PROJECT SUMMARY
Differentiation of myeloid progenitor cells produces a wide variety of downstream effector cells that are
integral components of the innate immune system. During hematopoiesis, monocytes are produced as
surveillance units, waiting to receive signals from cytokines identifying regions of inflammation or infection.
Induction of differentiation may produce dendritic cells or macrophages, dependent on the signals received,
and inflammatory conditions are associated with the release of DNA damaging agents that could potentially
impact the function of immune cells. But the mechanisms involved in protecting the differentiated effector
cells from DNA damage is relatively under-investigated, particularly for dendritic cells. Therefore, in this
proposal we investigate how DNA damage and repair affect the differentiation and activation of dendritic
cells. Our preliminary data indicate a major deficiency in the nucleotide excision repair (NER) pathway in
dendritic cells, whereas other pathways, including non-homologous end joining and base excision repair
remain proficient. Since these pathways specialize in the repair of different types of DNA damage, these
data suggest that dendritic cells may be more sensitive to some DNA damaging agents than others. The
goals of this proposal are to determine the role of DNA repair during the differentiation and activation of
dendritic cells and to determine the effect of dysregulation of the NER pathway on the ability to mount an
inflammatory response in the lung.
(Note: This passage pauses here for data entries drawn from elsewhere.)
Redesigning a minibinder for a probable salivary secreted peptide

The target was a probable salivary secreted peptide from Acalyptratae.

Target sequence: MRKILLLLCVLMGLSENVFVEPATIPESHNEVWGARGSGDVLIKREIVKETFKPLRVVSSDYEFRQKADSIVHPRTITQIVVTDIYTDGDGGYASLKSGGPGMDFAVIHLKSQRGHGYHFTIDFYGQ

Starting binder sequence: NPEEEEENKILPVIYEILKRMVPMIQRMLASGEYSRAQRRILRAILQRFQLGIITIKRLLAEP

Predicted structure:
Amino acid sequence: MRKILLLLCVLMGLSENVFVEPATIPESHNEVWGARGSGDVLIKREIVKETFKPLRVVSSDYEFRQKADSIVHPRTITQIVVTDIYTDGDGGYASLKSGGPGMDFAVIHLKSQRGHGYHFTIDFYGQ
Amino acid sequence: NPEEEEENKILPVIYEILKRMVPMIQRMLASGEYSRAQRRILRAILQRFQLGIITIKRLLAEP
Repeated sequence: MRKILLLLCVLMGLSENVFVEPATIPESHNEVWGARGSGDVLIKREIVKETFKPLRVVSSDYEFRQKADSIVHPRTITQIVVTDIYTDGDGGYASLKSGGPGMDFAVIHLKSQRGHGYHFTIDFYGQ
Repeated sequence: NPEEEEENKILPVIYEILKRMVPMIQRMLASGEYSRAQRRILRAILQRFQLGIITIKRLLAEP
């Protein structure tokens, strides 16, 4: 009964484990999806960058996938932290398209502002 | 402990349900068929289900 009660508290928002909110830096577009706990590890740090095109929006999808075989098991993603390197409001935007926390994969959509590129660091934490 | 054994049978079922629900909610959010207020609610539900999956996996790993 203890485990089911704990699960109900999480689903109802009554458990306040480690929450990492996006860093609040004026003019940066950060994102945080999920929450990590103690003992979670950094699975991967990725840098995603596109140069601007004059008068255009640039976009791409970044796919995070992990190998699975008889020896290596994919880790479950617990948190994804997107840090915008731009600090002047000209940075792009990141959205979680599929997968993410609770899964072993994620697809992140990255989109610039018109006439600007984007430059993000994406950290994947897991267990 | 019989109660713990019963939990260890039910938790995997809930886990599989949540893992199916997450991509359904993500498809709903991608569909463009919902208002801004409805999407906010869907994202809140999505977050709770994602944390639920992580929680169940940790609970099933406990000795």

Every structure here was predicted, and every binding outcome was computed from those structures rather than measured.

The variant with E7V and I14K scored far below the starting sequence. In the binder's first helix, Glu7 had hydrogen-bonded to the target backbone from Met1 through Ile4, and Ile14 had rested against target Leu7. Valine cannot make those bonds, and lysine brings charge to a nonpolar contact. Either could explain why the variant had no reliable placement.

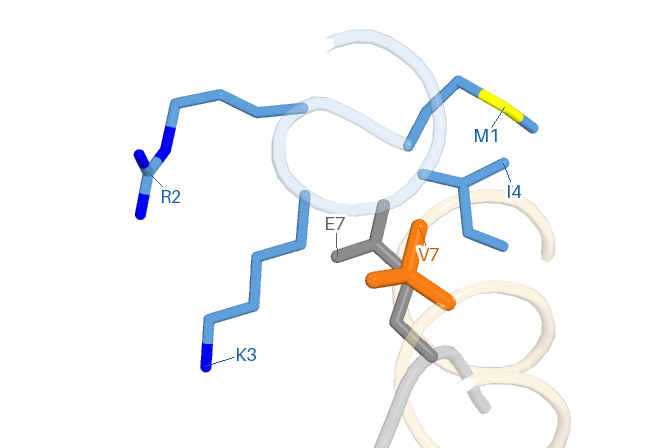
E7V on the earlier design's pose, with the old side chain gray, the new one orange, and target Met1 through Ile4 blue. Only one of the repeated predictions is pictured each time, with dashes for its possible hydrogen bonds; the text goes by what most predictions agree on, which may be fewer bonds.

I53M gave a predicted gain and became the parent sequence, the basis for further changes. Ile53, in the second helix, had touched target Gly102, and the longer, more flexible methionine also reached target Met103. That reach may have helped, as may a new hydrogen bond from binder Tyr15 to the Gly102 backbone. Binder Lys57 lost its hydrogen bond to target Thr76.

I hypothesize that DNA repair plays a critical role in the differentiation
and the function of dendritic cells and that dysregulation of DNA repair diminishes the ability of dendritic cells
to activate T cells. In order to study this, I will first determine the effect of DNA damage on the differentiation
and activation of dendritic cells. By first isolating human monocytes and then challenging them with a panel
of DNA damaging agents during differentiation, I will determine how specific types of DNA damage affect the
differentiation of dendritic cells and their ability of to activate T cells in vitro. To determine how inefficient
DNA repair affects dendritic cell differentiation and function in vivo, I will investigate the ability of mice
deficient in the NER gene, XPC, to induce an inflammatory response after exposure to the immunogenic
agent poly(I:C). Analysis of cytokines and cell infiltrates into the bronchoalveolar lavage fluid and intact lung
tissue will be utilized in order to determine the change in dendritic cell and T cell activation compared to WT
controls. Completion of this project will yield new insights into the roles of DNA damage and repair in
dendritic cell differentiation and function, and will provide a foundation for understanding and possibly
controlling immune responses in patients, particularly under conditions that promote DNA damage including
cancer therapy, inflammation, and inhaled toxicants.